Two Girls on Broadway (1940)
December 13, 2019 | by Shannon
When I saw that Two Girls on Broadway (1940) was one of the films TCM would play to celebrate Joan Blondell this month, I was super excited! Two Girls on Broadway definitely feels like a “B” movie musical from 1940—it’s just over 70 minutes, and the production budget wasn’t huge—but this film is super cute and lots of fun! The best part of the film?
SEEING A YOUNG LANA TURNER DANCE.
And Lana dances very, VERY well!
Take a minute to watch Lana totally carry her own alongside George Murphy, a trained ballroom dancer.
With a little bit of training, I would go so far as to say that Lana could have been on par with Ginger Rogers and the other dancing greats of her era. YES. Lana Turner! MGM opted to market her in a different direction, but Lana’s dancing talent is so apparent. It makes my heart ache a little that she didn’t get the chance to do more dancing in her films!
Don’t miss Two Girls on Broadway when it plays on TCM next Friday! Record it, watch it live, or find it on tcm.com up to the week after it plays. You can also purchase the film here on Amazon [aff. link]. I did, and Mary Jeanne and I had a blast watching it together last week!

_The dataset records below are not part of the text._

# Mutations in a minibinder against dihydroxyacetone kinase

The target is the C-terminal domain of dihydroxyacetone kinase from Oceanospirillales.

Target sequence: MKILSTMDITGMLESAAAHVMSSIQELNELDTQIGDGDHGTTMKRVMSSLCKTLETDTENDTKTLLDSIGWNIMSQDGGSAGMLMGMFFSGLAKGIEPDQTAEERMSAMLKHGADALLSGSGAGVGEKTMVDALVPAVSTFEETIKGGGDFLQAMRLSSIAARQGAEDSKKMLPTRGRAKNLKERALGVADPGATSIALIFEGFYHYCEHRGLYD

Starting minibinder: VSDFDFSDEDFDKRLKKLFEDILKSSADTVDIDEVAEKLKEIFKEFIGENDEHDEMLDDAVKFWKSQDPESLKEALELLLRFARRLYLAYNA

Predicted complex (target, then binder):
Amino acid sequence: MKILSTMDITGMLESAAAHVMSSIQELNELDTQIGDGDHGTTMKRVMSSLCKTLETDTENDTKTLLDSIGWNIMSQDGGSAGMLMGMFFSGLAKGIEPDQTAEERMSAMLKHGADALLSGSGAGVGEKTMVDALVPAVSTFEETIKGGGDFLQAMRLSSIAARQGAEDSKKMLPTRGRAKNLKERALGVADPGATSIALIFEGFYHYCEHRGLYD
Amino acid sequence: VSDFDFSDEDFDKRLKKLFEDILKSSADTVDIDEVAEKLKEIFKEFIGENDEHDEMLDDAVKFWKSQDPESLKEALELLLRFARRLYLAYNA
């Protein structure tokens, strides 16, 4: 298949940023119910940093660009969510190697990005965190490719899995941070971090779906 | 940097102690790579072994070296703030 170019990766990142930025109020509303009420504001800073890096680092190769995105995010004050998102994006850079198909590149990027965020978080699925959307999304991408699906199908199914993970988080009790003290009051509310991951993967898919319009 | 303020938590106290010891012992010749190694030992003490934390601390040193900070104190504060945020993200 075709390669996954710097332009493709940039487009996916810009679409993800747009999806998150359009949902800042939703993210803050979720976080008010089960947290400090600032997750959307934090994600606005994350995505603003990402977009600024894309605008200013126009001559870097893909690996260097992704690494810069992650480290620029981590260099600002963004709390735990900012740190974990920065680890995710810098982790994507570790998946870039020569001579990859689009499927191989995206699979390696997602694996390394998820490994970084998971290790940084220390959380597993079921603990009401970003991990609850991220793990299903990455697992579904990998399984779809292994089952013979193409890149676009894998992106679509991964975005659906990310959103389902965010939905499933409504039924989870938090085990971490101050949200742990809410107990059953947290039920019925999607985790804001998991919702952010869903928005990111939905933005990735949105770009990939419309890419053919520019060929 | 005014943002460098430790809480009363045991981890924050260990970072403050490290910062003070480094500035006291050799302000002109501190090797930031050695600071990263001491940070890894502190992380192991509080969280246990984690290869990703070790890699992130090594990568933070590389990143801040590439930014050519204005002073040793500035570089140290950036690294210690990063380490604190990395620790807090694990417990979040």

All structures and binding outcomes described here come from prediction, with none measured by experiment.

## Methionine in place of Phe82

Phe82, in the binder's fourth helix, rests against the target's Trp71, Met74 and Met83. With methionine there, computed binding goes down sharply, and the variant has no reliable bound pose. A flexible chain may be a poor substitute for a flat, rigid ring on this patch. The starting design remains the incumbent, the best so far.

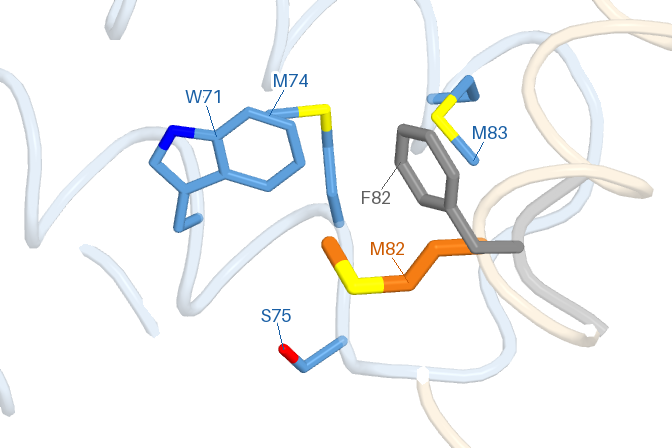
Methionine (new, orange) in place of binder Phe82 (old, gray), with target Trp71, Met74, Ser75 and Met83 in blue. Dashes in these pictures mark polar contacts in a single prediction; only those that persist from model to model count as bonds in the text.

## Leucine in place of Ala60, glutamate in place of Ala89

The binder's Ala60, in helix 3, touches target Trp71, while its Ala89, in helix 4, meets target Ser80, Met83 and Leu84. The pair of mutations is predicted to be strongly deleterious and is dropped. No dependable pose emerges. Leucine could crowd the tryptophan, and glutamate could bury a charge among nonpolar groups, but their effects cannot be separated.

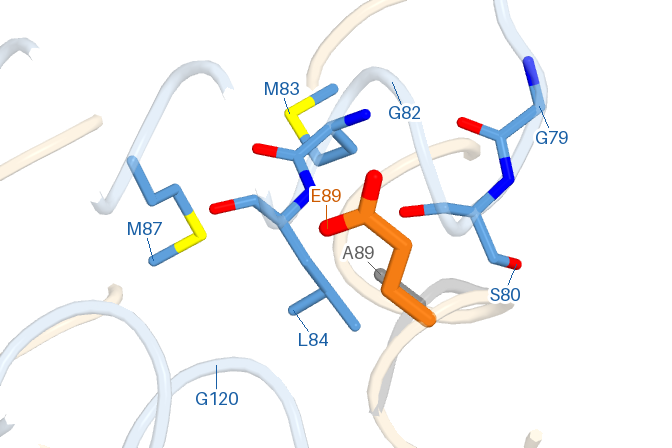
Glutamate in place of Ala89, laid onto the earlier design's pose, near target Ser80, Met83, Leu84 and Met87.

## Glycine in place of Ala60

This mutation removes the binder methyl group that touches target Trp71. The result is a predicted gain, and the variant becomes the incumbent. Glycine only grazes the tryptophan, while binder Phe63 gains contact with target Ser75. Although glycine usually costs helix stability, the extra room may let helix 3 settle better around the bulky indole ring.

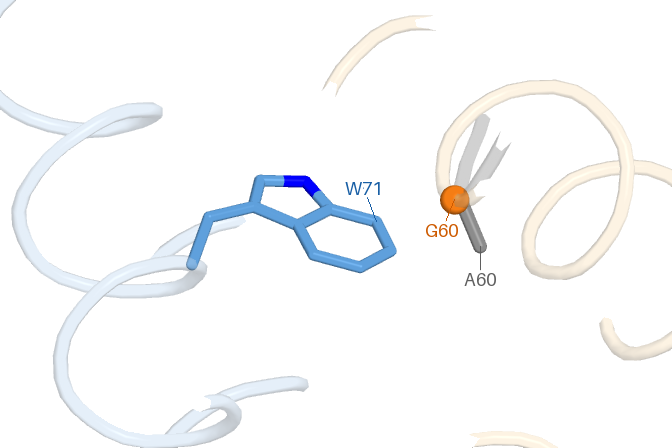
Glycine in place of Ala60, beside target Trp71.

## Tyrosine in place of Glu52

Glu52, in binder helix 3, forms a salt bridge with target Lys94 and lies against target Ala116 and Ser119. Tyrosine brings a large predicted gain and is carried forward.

Joan and Lana are both fabulous in Two Girls on Broadway. But I must disclaim right now, I’m a huge Lana Turner fan, so this post may be a bit heavy on the Lana love! (Also, I just found out that I’m related to her, so that pretty much made my year!)

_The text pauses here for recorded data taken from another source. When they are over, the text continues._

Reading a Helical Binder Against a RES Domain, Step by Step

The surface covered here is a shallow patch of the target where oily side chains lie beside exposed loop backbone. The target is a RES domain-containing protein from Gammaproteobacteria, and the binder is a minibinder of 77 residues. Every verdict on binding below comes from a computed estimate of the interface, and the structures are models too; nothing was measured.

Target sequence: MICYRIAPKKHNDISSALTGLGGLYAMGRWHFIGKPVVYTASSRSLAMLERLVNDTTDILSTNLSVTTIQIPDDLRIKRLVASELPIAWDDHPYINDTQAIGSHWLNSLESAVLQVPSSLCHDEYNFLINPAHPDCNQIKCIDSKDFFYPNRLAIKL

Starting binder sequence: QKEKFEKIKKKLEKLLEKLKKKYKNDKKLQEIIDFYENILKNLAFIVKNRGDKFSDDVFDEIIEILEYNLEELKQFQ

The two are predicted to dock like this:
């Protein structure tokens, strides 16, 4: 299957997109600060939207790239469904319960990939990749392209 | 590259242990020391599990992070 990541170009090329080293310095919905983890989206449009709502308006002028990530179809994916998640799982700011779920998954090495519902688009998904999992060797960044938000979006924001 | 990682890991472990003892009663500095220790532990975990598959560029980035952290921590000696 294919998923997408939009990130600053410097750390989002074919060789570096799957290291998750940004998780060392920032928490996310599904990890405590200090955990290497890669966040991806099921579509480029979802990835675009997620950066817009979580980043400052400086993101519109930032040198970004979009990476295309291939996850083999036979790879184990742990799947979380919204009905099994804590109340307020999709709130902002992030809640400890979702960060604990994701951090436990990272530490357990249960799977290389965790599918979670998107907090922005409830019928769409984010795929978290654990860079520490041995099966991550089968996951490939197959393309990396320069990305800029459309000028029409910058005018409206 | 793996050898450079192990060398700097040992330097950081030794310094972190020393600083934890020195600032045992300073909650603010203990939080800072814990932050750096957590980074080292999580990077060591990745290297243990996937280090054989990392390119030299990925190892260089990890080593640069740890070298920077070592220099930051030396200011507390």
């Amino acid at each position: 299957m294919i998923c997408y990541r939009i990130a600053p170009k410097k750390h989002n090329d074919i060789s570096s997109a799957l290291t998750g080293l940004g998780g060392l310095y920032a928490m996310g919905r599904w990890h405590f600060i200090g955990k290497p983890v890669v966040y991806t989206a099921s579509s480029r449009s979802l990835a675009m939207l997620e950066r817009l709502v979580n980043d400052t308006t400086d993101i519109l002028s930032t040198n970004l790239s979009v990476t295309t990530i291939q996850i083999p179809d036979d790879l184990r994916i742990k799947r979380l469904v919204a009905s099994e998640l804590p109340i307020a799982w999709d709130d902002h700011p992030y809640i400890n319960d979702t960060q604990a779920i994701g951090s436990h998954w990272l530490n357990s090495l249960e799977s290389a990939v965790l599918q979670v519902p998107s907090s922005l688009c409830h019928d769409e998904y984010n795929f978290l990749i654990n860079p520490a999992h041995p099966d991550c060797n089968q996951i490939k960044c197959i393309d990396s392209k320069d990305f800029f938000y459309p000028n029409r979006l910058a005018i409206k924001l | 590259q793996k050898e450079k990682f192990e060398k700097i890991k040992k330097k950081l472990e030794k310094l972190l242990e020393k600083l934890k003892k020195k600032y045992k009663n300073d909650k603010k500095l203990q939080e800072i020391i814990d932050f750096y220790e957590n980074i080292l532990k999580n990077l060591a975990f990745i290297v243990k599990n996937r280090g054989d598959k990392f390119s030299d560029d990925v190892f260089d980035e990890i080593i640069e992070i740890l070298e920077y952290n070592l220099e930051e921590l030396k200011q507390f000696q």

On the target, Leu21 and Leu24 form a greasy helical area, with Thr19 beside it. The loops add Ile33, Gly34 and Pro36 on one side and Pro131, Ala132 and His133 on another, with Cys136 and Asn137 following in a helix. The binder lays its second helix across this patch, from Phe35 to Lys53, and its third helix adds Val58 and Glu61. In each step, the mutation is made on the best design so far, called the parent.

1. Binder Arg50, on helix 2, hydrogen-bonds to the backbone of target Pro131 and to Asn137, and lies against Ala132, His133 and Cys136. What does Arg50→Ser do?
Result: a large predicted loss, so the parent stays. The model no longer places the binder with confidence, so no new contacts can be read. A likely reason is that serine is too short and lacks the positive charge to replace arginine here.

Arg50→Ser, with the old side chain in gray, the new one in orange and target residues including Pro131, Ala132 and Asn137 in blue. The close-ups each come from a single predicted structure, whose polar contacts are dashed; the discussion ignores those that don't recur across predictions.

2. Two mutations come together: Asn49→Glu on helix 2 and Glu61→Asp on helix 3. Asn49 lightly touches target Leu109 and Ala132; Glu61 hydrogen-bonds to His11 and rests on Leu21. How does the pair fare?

Before I get into some of the fascinating parallels between the movie and what was going on in the real lives of these two beautiful actresses during filming, let’s go through the plot!
Joan and Lana play the Mahoney Sisters, two small town girls from Rome City, Nebraska, who run a dance studio. Joan plays big sister Molly, Lana plays little sis Pat. And can I just say that the opening of this film, with the glamorous Lana and Joan teaching little kids how to “dance like Fred Astaire and Eleanor Powell,” is just ADORABLE?!!!
Molly awaits a phone call from her fiancé, Eddie (George Murphy), who’s in New York trying to get one of his songs played on a radio show by pretending that he’s taught canaries how to harmonize. When the birds miraculously can’t sing come show time, Eddie pulls a fast one and sings and dances to one of his own songs instead. Tricky! Smart move Eddie.
His plan works, and Eddie catches the eye of “Linoleum King” and sponsor of the radio program, Chat Chatsworth (Kent Taylor). Say that ten times fast! Chatsworth hooks Eddie up with a gig at the Royal Casino, a popular New York nightclub owned by his friend Buddy Bartell (Richard Lane).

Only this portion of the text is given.